Alexandru and Toma Kohn

Alexandru and Toma Kohn

This is a photo of me and my brother, Toma Nicolae, taken in the garden of our childhood house in Beliu in 1938.

My brother Toma Nicolae and I were both born in Beliu, where we lived until 1940. I was born on 19th October 1932, my brother on 16th March 1936.

My childhood home was located at a corner opposite the Catholic church. The house was actually owned by a Romanian citizen who worked in the United States, and we rented it from him. We had three rooms: a kitchen, the shop and a very nice yard with flowers. We didn’t have a vegetable garden or any animals at home, only flowers.
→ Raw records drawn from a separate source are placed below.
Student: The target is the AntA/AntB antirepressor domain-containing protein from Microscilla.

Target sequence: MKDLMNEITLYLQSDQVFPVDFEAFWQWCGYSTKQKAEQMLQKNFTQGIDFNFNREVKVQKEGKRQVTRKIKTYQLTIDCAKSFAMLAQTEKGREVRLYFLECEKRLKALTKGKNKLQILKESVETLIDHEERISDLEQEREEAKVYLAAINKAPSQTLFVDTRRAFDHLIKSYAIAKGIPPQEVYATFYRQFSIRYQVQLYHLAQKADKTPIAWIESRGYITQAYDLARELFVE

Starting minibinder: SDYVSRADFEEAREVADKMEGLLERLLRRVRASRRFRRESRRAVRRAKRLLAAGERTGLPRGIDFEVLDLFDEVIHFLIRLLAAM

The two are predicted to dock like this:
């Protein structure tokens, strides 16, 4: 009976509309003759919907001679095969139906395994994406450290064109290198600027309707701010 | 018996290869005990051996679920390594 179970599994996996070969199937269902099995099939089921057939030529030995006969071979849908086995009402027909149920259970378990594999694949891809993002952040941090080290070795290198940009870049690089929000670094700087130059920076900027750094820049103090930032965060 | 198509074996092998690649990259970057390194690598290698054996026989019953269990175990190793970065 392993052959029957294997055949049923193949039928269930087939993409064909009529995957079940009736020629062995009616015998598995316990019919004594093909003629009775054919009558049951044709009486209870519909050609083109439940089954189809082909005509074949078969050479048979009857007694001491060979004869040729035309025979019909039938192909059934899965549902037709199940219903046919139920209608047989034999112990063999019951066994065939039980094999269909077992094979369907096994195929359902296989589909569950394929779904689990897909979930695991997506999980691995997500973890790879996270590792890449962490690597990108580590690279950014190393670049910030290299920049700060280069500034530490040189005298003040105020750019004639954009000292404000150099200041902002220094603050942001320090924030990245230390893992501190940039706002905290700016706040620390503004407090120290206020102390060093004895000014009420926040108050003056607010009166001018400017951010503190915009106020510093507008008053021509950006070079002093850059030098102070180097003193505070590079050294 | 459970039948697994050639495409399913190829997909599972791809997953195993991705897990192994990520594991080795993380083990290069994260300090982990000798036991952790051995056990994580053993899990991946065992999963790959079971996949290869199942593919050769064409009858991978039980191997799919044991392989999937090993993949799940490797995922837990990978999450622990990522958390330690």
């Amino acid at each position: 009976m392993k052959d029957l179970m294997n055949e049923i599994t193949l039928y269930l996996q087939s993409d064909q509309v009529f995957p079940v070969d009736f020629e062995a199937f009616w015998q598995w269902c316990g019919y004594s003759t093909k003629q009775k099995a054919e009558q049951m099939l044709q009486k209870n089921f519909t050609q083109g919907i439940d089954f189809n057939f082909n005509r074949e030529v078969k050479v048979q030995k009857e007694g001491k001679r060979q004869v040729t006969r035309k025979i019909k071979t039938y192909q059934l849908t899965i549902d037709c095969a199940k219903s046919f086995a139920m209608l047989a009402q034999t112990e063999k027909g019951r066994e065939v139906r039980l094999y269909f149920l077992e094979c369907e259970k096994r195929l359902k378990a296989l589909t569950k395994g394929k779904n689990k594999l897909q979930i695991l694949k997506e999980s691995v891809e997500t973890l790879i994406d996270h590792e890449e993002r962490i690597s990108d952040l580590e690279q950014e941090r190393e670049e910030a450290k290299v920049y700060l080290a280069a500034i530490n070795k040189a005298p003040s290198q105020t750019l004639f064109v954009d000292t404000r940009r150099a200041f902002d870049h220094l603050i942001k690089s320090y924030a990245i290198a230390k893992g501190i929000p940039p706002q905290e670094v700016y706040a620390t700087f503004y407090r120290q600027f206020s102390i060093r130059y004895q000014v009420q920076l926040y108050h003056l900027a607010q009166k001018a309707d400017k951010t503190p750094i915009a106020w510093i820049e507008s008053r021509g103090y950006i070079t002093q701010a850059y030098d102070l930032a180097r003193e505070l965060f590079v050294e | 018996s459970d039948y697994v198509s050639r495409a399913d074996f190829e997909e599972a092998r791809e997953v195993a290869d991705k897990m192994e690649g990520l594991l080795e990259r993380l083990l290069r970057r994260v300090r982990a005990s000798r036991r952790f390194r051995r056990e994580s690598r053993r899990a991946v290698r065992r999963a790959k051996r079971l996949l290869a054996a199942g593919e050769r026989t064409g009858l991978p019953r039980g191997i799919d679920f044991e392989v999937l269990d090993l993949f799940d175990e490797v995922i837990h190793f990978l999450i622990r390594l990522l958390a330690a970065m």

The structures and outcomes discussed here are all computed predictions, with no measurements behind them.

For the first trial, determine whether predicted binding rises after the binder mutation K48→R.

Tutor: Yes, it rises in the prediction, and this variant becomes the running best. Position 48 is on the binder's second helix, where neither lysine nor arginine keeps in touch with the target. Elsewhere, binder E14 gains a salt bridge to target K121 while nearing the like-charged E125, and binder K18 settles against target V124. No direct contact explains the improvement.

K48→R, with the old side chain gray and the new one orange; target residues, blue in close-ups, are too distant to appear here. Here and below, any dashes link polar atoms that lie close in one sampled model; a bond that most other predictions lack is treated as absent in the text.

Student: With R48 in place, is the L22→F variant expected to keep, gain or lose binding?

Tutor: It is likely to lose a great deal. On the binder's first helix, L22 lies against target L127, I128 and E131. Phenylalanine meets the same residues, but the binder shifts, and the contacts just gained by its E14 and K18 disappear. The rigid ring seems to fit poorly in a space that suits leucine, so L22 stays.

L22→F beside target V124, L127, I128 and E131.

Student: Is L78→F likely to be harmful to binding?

Our carpets were hand-made, manufactured by my mother. We heated with wood, as we had tile stoves in the rooms. We also had two servants, neither one of whom was Jewish. One of them worked in the kitchen, and the other helped take care of us.

When I was a child, my favorite holiday was Purim. In general I liked all the holidays however, as I could meet with my friends and it got us one more day without school. I attended the state kindergarten with other children, but I didn’t manage to finish the first primary grade in Beliu because I was kicked out of school.
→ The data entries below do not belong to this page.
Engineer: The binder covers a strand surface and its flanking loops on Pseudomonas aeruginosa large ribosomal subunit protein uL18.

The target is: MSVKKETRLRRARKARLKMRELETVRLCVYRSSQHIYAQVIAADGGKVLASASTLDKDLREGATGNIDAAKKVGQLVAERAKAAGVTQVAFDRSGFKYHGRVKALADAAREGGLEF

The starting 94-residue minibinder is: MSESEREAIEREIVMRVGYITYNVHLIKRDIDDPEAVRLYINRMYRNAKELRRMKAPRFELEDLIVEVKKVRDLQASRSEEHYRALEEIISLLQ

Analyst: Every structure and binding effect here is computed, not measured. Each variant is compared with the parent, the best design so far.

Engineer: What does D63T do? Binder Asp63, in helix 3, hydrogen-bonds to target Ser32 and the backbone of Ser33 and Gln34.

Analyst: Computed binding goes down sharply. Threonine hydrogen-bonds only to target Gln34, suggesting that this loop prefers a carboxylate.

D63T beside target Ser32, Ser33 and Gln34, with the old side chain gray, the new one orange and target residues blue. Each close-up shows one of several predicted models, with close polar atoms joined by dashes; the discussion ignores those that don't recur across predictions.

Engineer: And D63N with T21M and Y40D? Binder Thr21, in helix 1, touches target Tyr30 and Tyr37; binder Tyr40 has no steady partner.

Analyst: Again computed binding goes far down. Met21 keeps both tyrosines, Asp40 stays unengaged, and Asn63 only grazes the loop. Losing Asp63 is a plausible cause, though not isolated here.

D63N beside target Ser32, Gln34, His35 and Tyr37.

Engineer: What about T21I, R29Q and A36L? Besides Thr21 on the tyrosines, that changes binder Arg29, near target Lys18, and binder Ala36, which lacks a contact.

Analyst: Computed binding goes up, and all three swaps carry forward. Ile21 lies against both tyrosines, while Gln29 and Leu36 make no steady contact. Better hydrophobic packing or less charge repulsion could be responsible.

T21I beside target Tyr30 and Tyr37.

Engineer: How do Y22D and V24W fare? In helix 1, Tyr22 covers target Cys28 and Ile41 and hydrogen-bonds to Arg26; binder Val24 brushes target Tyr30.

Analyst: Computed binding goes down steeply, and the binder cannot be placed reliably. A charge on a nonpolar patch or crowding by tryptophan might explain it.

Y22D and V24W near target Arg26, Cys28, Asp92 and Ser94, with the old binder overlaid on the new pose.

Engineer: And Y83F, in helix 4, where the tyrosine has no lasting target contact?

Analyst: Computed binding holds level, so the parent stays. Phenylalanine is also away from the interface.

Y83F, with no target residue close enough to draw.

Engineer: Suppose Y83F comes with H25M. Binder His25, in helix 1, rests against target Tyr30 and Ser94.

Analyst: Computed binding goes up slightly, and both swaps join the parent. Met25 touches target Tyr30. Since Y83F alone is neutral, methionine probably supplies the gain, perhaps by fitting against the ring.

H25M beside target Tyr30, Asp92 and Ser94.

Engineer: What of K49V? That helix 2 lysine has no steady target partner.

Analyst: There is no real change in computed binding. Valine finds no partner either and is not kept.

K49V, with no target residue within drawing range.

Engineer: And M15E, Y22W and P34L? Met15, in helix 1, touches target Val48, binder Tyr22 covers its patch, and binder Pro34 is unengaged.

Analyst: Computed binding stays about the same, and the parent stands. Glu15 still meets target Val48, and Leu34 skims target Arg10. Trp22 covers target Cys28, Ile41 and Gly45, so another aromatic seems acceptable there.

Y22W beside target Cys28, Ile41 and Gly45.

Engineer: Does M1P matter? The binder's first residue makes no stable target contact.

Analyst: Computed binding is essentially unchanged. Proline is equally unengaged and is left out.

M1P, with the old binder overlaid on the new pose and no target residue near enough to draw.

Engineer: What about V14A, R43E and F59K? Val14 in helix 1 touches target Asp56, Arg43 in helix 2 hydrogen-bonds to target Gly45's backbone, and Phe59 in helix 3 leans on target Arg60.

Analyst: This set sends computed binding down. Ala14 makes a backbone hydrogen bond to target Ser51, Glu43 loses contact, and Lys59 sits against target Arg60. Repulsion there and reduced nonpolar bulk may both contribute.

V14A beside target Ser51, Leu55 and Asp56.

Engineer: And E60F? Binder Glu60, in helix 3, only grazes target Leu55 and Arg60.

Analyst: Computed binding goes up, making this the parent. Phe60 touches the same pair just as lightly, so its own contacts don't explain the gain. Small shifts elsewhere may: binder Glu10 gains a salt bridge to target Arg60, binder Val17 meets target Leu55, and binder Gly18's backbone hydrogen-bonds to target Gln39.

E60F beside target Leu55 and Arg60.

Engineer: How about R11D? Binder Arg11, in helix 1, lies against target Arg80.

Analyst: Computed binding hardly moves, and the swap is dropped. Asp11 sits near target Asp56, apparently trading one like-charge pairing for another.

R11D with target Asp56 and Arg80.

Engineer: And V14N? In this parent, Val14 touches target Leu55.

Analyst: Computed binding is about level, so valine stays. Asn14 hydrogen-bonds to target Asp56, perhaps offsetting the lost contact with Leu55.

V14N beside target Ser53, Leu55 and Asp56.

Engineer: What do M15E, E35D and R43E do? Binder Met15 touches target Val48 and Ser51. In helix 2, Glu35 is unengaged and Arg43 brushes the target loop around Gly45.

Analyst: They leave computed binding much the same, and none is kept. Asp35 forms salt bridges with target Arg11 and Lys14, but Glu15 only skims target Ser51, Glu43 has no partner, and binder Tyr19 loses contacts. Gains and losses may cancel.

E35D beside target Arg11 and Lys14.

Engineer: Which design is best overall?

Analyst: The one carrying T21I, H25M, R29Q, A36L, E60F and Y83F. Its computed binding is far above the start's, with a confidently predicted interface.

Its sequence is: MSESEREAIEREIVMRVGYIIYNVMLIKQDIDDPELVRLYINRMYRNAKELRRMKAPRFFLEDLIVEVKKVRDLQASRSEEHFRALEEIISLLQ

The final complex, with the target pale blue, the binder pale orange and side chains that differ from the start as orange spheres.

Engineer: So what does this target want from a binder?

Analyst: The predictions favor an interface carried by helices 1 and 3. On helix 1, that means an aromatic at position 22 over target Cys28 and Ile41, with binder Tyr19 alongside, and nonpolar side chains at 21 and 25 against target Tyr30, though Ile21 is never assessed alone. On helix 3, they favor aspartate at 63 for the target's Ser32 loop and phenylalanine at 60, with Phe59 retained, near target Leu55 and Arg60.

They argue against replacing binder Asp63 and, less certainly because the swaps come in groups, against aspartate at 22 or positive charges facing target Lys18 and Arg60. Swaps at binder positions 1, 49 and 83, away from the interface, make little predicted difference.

I sensed the rise of anti-Semitism throughout my childhood. When we went to bathe, for example, all the children would stare at me because I was circumcised. I was different from those of my age, and children had learned all kind of things at home that gave them an aversion to Jews. Walking through the village we were sometimes told, ‘Hey Yid, go to Palestine!’ Everything only got worse when the legionaries came in the 1930s. In Beliu, a lawyer and the priest from a neighboring village were the leaders of the local legionary grouping. From 1938 onwards there was an anti-Jewish atmosphere throughout the area, and many Jews realized that it wouldn’t be good for Jews.